• _RECORDS SHOWN_
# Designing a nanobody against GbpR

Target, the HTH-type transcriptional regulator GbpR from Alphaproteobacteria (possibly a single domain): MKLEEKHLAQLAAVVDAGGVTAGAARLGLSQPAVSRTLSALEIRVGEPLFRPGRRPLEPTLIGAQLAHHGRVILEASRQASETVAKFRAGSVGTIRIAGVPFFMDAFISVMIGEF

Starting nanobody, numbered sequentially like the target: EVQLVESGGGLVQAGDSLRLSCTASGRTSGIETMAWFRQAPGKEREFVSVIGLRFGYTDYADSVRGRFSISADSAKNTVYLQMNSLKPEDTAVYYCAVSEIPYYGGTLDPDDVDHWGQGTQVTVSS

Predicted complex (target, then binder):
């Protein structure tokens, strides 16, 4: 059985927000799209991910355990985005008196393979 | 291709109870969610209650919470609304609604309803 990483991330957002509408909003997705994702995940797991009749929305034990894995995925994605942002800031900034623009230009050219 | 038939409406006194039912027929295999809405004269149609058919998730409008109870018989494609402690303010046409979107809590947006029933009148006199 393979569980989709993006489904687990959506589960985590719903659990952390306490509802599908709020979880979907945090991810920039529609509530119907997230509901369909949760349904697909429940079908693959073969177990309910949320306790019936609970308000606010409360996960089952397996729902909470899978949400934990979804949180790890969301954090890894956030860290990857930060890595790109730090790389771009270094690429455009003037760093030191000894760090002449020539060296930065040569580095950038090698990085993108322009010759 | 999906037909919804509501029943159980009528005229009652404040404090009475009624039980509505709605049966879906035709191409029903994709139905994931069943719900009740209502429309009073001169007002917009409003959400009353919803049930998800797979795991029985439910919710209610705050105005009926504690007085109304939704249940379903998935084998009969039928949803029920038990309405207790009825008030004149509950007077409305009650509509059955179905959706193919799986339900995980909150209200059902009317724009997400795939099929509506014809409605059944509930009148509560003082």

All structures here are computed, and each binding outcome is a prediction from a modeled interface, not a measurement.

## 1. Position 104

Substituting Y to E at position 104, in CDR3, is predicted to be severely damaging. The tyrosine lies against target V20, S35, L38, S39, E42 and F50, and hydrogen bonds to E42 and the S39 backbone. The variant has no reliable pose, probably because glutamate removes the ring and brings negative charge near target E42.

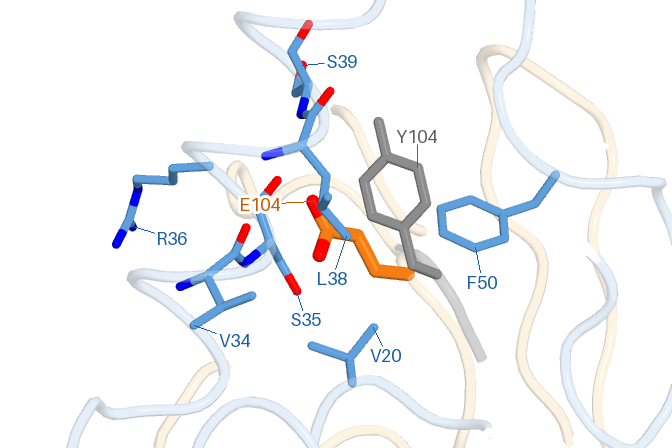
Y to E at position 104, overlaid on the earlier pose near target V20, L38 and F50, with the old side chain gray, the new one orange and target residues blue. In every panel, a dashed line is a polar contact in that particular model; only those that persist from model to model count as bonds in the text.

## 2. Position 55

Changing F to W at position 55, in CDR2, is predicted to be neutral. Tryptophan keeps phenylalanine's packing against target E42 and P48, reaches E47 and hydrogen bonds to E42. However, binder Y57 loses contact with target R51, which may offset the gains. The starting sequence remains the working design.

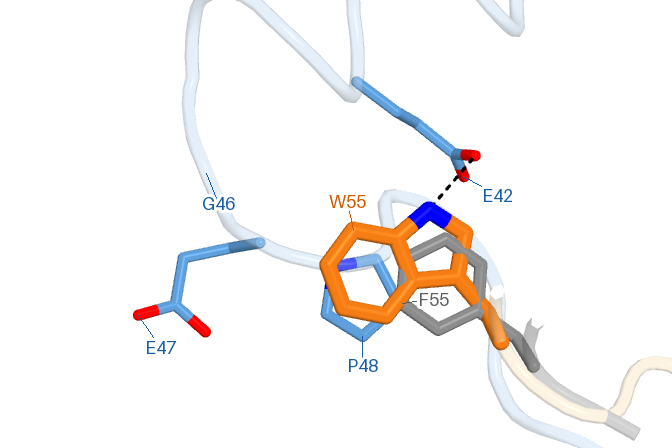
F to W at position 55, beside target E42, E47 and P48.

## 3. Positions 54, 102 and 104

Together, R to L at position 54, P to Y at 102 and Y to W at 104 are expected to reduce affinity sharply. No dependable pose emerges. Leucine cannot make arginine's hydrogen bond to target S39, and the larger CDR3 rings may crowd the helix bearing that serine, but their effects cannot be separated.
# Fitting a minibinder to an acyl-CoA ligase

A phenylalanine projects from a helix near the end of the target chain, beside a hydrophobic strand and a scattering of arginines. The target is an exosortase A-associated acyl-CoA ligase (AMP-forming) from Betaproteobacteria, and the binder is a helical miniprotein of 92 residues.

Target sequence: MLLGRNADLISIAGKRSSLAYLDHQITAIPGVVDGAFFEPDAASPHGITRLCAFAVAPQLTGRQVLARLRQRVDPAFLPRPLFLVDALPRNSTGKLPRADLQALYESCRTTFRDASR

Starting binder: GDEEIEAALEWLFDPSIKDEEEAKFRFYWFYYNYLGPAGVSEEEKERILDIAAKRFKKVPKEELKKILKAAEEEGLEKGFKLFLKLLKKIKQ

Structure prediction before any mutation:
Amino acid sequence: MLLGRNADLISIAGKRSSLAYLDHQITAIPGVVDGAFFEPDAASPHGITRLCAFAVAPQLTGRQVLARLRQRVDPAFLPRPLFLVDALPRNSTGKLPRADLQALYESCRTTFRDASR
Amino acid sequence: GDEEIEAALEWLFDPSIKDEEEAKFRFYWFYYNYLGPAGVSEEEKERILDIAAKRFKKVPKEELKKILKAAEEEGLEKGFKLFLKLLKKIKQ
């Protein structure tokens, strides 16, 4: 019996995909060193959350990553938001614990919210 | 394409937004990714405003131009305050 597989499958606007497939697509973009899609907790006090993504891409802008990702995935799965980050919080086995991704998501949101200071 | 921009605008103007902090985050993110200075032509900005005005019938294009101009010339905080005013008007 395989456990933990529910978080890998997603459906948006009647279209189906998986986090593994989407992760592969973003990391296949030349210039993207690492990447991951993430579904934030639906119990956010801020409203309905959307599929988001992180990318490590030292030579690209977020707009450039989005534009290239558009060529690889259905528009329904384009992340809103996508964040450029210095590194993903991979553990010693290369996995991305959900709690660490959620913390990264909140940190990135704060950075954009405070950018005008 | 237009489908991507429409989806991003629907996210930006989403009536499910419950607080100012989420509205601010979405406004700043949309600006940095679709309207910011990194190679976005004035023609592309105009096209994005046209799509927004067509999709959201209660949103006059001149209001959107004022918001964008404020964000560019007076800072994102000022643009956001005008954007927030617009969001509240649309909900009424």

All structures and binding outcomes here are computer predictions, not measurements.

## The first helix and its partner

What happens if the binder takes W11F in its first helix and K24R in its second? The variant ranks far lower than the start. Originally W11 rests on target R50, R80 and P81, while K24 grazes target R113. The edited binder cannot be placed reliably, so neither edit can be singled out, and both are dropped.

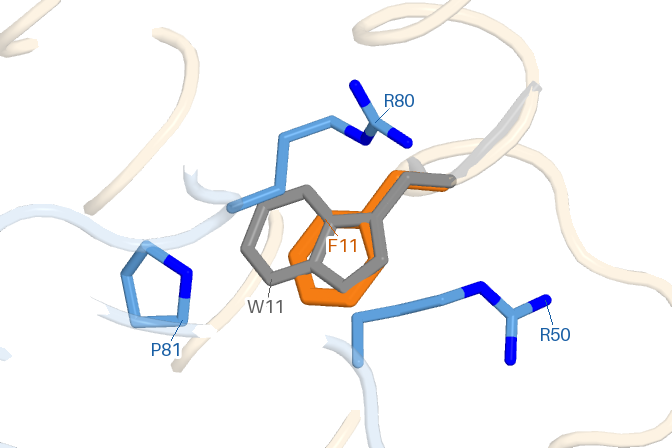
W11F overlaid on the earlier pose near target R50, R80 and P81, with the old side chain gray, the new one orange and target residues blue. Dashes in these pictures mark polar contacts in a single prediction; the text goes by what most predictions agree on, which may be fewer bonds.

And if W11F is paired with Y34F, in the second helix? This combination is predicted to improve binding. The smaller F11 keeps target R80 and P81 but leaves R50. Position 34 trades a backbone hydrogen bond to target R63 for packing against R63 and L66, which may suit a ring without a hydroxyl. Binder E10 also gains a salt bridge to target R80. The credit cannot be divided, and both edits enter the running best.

• _TASK_
The line containing "W11F overlaid on" and each line after it through the end of the listing above must be printed exactly, with nothing added.

• _TASK ANSWER_
W11F overlaid on the earlier pose near target R50, R80 and P81, with the old side chain gray, the new one orange and target residues blue. Dashes in these pictures mark polar contacts in a single prediction; the text goes by what most predictions agree on, which may be fewer bonds.

And if W11F is paired with Y34F, in the second helix? This combination is predicted to improve binding. The smaller F11 keeps target R80 and P81 but leaves R50. Position 34 trades a backbone hydrogen bond to target R63 for packing against R63 and L66, which may suit a ring without a hydroxyl. Binder E10 also gains a salt bridge to target R80. The credit cannot be divided, and both edits enter the running best.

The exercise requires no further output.